[Saved entries]
======

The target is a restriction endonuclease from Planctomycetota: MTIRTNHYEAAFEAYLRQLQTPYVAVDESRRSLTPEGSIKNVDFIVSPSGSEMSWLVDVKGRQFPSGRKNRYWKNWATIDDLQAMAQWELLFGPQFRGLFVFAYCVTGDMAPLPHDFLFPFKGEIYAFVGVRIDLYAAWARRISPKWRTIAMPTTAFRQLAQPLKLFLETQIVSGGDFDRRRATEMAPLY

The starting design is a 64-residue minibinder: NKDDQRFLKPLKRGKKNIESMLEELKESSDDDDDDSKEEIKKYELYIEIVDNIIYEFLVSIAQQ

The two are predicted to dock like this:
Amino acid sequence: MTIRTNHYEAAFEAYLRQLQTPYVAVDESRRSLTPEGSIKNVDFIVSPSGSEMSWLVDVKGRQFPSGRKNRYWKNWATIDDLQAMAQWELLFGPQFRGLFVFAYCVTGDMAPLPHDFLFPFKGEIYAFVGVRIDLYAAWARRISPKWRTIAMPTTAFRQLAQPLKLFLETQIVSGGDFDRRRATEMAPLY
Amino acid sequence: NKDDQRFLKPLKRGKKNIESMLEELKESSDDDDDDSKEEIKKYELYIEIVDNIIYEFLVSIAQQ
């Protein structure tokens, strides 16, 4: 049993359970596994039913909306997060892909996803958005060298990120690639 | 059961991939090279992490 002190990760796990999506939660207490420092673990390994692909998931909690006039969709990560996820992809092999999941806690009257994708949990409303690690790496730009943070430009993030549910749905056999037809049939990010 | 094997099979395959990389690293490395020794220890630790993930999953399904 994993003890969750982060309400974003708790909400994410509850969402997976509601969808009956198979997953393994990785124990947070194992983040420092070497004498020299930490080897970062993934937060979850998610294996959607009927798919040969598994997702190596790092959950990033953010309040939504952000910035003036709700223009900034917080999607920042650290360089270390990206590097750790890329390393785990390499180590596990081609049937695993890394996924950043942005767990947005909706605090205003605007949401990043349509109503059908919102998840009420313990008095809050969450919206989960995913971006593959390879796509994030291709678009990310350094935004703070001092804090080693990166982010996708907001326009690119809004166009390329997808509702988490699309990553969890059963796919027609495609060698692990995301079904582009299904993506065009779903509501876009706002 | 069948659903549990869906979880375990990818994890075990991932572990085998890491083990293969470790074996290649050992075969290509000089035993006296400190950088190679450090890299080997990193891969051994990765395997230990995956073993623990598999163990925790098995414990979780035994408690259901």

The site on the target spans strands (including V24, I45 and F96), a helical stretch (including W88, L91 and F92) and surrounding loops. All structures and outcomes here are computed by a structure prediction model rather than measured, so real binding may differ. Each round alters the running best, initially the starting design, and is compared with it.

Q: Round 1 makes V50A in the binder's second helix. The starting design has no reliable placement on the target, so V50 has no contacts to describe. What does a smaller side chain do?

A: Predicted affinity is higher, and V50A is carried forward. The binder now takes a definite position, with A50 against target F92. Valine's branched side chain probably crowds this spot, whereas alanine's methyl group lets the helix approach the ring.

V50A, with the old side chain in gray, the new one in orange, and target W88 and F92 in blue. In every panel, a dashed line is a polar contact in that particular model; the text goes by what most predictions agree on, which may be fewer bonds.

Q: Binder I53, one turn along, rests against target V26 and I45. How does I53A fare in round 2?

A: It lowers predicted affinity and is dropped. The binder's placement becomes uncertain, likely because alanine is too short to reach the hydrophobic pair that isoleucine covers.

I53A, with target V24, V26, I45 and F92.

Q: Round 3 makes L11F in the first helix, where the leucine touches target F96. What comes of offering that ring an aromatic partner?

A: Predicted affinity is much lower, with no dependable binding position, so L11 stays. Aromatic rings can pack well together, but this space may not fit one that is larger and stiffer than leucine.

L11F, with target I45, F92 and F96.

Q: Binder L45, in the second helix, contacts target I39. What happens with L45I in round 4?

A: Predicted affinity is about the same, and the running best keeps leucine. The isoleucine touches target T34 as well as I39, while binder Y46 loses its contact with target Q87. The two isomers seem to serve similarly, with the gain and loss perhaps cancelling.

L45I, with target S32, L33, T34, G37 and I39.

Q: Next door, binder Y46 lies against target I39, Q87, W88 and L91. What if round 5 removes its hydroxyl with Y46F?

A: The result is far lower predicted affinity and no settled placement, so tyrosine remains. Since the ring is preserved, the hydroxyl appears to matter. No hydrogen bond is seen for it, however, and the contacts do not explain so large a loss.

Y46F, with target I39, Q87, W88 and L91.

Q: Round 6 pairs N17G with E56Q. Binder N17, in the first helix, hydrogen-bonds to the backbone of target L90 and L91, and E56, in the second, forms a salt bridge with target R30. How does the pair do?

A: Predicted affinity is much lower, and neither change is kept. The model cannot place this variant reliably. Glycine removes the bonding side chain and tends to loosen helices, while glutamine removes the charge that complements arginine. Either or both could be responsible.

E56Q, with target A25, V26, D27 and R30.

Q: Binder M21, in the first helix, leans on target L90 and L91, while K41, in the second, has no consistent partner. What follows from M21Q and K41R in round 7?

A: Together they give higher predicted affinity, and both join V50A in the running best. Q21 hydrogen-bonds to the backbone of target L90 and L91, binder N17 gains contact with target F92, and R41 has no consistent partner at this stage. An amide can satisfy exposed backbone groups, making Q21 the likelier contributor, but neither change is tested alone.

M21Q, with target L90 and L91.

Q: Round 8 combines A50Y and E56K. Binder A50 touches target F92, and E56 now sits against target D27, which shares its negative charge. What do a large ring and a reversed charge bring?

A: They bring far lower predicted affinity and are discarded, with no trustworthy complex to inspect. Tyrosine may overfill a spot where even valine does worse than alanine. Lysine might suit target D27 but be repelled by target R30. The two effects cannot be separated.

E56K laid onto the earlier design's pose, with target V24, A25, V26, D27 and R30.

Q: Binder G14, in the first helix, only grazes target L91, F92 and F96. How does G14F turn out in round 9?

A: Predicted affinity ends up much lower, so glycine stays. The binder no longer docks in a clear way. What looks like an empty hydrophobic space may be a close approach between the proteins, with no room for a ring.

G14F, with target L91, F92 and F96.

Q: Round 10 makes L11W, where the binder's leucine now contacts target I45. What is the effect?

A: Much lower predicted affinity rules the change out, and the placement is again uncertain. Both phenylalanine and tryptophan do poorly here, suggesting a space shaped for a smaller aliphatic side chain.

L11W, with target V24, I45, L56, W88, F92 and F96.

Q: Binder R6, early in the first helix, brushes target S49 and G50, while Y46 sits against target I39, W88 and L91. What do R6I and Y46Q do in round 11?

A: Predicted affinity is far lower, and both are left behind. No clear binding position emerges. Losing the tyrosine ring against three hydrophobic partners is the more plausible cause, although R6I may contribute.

======

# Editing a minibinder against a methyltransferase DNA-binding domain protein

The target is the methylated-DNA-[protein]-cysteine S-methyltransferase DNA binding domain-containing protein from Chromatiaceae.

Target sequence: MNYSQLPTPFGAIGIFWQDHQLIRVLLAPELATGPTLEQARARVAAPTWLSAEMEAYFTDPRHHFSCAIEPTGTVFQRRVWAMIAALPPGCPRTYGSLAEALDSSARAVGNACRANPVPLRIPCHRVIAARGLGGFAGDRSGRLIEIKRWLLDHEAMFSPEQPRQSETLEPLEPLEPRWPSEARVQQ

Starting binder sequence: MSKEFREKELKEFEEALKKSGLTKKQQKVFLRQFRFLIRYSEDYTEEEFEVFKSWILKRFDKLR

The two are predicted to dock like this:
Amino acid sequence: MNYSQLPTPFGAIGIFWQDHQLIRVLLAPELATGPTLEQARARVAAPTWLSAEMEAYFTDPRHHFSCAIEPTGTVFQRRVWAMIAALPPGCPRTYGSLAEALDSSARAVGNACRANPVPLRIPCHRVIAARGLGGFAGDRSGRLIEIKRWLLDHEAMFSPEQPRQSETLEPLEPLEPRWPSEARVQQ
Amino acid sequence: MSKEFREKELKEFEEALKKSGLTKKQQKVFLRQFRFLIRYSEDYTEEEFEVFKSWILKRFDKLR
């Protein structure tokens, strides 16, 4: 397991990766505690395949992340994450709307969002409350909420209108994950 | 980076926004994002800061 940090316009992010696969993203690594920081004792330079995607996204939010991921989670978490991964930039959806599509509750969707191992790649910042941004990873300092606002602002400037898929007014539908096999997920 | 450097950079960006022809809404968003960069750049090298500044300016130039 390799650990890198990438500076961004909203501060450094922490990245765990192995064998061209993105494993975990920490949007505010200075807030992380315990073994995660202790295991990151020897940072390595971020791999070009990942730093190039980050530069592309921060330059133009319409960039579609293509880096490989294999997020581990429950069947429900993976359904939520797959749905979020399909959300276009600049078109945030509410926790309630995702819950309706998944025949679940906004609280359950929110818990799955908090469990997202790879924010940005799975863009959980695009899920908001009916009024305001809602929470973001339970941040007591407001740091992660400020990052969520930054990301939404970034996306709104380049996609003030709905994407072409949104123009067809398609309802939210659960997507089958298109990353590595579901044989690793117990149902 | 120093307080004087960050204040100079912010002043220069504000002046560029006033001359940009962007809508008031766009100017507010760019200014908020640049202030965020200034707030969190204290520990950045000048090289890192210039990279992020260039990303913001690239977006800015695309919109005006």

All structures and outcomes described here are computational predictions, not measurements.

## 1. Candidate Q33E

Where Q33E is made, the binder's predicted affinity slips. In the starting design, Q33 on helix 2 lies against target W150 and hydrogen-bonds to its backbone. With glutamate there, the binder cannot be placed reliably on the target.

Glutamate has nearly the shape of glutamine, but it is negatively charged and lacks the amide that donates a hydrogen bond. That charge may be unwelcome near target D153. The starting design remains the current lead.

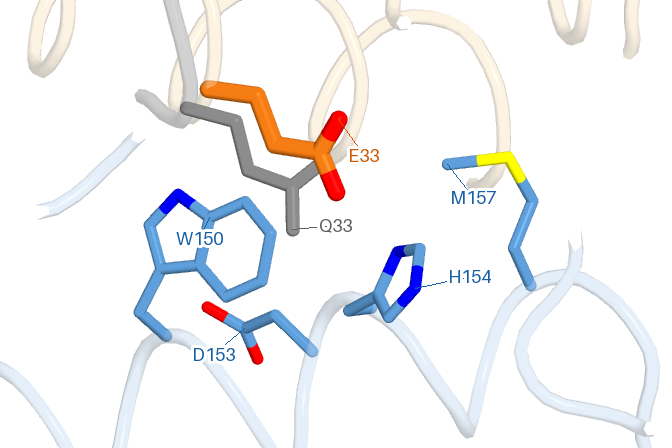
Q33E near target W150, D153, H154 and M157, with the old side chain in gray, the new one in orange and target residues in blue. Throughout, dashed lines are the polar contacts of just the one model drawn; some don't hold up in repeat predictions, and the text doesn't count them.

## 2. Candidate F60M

======

In the records above, find the line with "A: Predicted affinity is much lower, and"; write out exactly that line and each one after it, stopping after the line with "Q: Round 8 combines".

A: Predicted affinity is much lower, and neither change is kept. The model cannot place this variant reliably. Glycine removes the bonding side chain and tends to loosen helices, while glutamine removes the charge that complements arginine. Either or both could be responsible.

E56Q, with target A25, V26, D27 and R30.

Q: Binder M21, in the first helix, leans on target L90 and L91, while K41, in the second, has no consistent partner. What follows from M21Q and K41R in round 7?

A: Together they give higher predicted affinity, and both join V50A in the running best. Q21 hydrogen-bonds to the backbone of target L90 and L91, binder N17 gains contact with target F92, and R41 has no consistent partner at this stage. An amide can satisfy exposed backbone groups, making Q21 the likelier contributor, but neither change is tested alone.

M21Q, with target L90 and L91.

Q: Round 8 combines A50Y and E56K. Binder A50 touches target F92, and E56 now sits against target D27, which shares its negative charge. What do a large ring and a reversed charge bring?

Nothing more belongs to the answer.